梁啸出了永乐宫,让荼牛儿等人先回家,自己赶到未央宫见驾。他由东司马门进宫,径直来到承明殿。天子正在忙碌,听说梁啸回来了,立刻命他入见。塞喧了几句,天子便直奔主题。
“江都的事如何?”
“烈王已经入土为安,丧事一切顺利。”
“这个我知道。”天子摆摆手。“还有什么其他的事要告诉我?”
梁啸沉吟片刻。“臣刚刚从长乐宫出来。”
“长乐宫?”天子一听就明白了,脸色有些不太好看。“太后都和你说了些什么。”
“太后说,江都的事,陛下已经有了安排,让臣用心辅佐陛下。”
“哼哼!”天子冷笑了两声,又瞅了梁啸一眼。“你不会就此罢休吧?”
梁啸呲了呲牙,面露犹豫之色。天子冷笑不语,盯着梁啸不放。梁啸无奈,只得说道:“陛下,臣与江都太子结仇,只是出于一时义愤,并非是臣与他有什么不可开解的仇怨。如今臣已经将当年被刘建掳走的人救了出来,也就不想再生事,以免有人说臣是公报私仇,误了正事。”

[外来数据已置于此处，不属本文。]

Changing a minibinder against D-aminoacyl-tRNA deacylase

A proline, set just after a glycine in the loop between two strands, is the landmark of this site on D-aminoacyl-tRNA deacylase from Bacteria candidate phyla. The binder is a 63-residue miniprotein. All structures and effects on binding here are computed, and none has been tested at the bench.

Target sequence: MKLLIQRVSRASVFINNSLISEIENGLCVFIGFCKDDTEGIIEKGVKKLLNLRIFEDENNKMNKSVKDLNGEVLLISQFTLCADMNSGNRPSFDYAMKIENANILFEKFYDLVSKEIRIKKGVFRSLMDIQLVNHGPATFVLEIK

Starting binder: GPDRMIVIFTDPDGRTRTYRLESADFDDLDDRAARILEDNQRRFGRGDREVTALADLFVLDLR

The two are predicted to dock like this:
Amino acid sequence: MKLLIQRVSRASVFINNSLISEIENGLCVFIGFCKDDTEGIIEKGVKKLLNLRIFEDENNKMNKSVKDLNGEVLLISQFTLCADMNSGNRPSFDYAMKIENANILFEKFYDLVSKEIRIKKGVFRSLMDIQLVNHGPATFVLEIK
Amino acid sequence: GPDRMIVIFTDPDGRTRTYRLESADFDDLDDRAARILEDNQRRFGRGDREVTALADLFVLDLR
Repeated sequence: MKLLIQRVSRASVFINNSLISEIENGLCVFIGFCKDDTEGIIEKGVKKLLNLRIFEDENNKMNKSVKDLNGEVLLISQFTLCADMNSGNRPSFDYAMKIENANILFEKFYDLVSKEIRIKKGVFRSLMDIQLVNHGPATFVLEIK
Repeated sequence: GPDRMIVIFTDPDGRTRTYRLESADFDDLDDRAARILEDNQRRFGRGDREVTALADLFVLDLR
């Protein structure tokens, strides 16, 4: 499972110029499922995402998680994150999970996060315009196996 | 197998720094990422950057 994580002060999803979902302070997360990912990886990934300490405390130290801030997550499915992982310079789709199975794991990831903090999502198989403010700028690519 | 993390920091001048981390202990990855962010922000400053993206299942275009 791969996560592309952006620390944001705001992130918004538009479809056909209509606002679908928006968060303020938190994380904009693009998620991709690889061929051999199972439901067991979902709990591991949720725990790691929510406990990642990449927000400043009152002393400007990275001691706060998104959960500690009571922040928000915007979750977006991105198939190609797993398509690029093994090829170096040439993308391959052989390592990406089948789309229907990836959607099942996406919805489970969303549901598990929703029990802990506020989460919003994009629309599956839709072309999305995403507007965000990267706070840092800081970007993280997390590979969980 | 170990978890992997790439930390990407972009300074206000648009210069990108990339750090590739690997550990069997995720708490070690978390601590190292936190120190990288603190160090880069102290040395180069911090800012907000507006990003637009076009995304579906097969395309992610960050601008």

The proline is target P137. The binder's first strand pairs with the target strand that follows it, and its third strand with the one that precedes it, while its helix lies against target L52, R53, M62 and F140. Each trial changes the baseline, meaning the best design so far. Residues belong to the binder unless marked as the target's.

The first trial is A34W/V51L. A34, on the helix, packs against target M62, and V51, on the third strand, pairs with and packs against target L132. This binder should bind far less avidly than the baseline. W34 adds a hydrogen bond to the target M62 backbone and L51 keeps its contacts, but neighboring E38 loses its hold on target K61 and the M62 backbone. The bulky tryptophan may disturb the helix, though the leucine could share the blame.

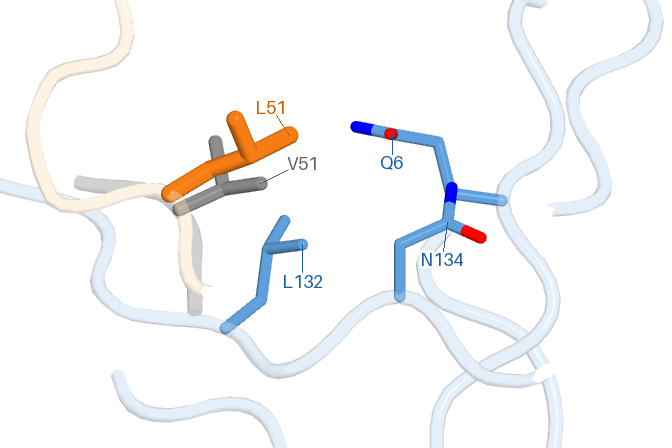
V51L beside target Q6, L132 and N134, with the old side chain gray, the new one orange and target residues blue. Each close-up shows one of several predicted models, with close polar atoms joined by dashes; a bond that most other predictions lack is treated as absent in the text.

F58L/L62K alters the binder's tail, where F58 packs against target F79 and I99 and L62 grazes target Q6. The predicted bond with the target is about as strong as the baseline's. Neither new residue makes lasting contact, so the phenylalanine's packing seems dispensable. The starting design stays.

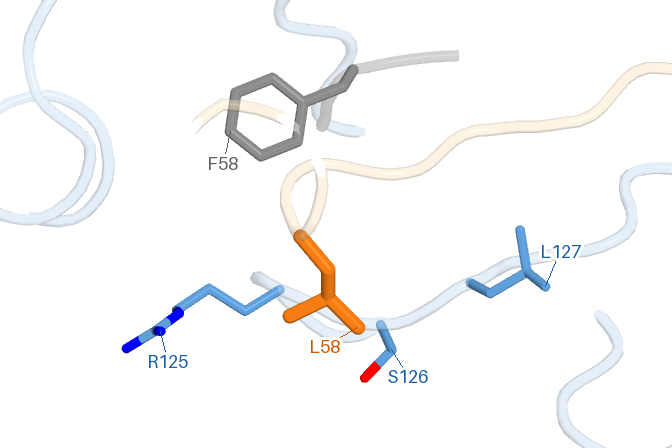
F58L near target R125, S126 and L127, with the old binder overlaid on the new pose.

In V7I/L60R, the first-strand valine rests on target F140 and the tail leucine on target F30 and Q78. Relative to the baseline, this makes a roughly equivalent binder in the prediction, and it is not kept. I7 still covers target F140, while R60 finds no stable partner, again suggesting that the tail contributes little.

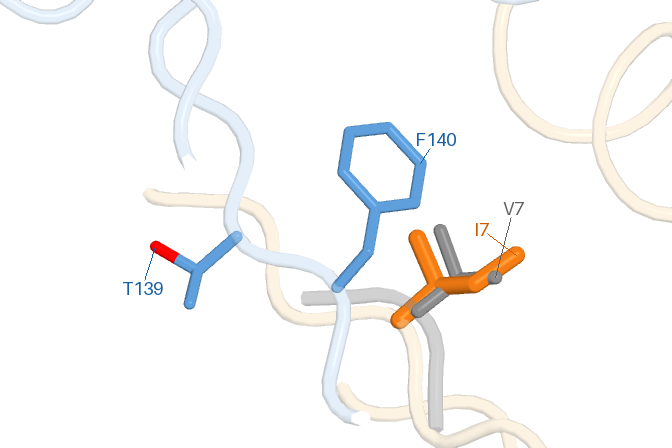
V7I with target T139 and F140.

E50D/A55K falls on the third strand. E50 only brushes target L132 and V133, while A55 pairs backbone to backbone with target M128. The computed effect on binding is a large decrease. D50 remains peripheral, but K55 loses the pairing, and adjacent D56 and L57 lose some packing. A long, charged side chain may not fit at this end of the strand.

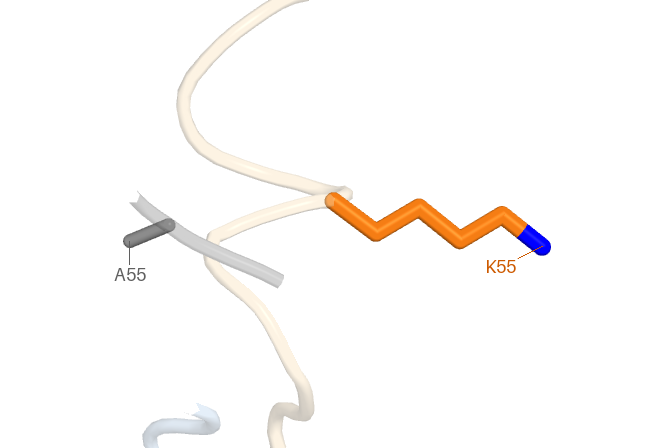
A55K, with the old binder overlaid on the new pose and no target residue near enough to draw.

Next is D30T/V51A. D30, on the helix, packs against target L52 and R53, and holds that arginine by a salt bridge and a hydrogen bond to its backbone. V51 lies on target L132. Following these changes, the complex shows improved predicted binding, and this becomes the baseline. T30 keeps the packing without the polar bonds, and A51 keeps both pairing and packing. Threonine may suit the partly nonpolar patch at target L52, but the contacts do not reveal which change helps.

“被刘建掳走的人?”天子很好奇。“这究竟是怎么回事,你细细说来。”
梁啸摆出一副很勉强的样子,吱吱唔唔的不肯说。他越是如此,天子越是好奇,最后甚至使出了恐吓的招数。梁啸将戏做足,这才将事情的原委一一道来。他特地提到了梁郁原本是准备献给烈王刘非的这件事,反倒将刘建杀死梁蚡的命案一笔带过。
对梁郁来说,梁蚡很重要。可是对天子来说,这根本算不了什么,反而倒是刘建强夺父妃这件事更容易刺激他。这已经不是好色的问题,这是不孝,上升到政治高度,就是不忠。
对于诸侯王来说,杀几个人不是什么大问题,荒淫无耻也可忍,不忠不孝却是致命的。
刘建的所作所为显然已经触及天子的底限,比杀人要严重多了。
天子思索了片刻,主动转换了话题,眉毛一挑。“这几个月不在京中,你可错过了不少热闹。”
梁啸微微一笑。“陛下,臣也听说了一些。不过,臣从来不缺热闹。”
天子笑了起来。“那倒也是,你到哪里,哪里便热闹。这次又准备怎么玩?”
“呃……”梁啸故意停顿了一下,等天子按捺不住,这才说道:“臣想去淮南求亲,然后举办一个热热闹闹的婚礼。”
“这的确是个好主意。”天子皮笑肉不笑的看着梁啸,语气中多了几分说不出的意味。“一个是大汉最年轻的封侯,一个是宗室中最有才气的翁主,你们真是天生一对,不知道要羡慕多少人。”
“臣就是要让他们羡慕。”梁啸佯装听不出天子语气中的不安。“臣斗胆,想请陛下主婚。”
“我?”天子又好气又好笑。“这可没有先例啊。”
“有没有先例并不重要,陛下继往开来,要做的很多事都没有先例。陛下,臣想请陛下主婚,是因为没有陛下的支持,臣恐怕不能如愿。臣正在酝酿一个计划,这个计划一旦提出,只怕淮南王不仅不肯将翁主嫁给我,还可能与我翻脸,甚至……”梁啸打了个寒战,露出惊恐之色。“臣会成为千夫所指,体无完肤。”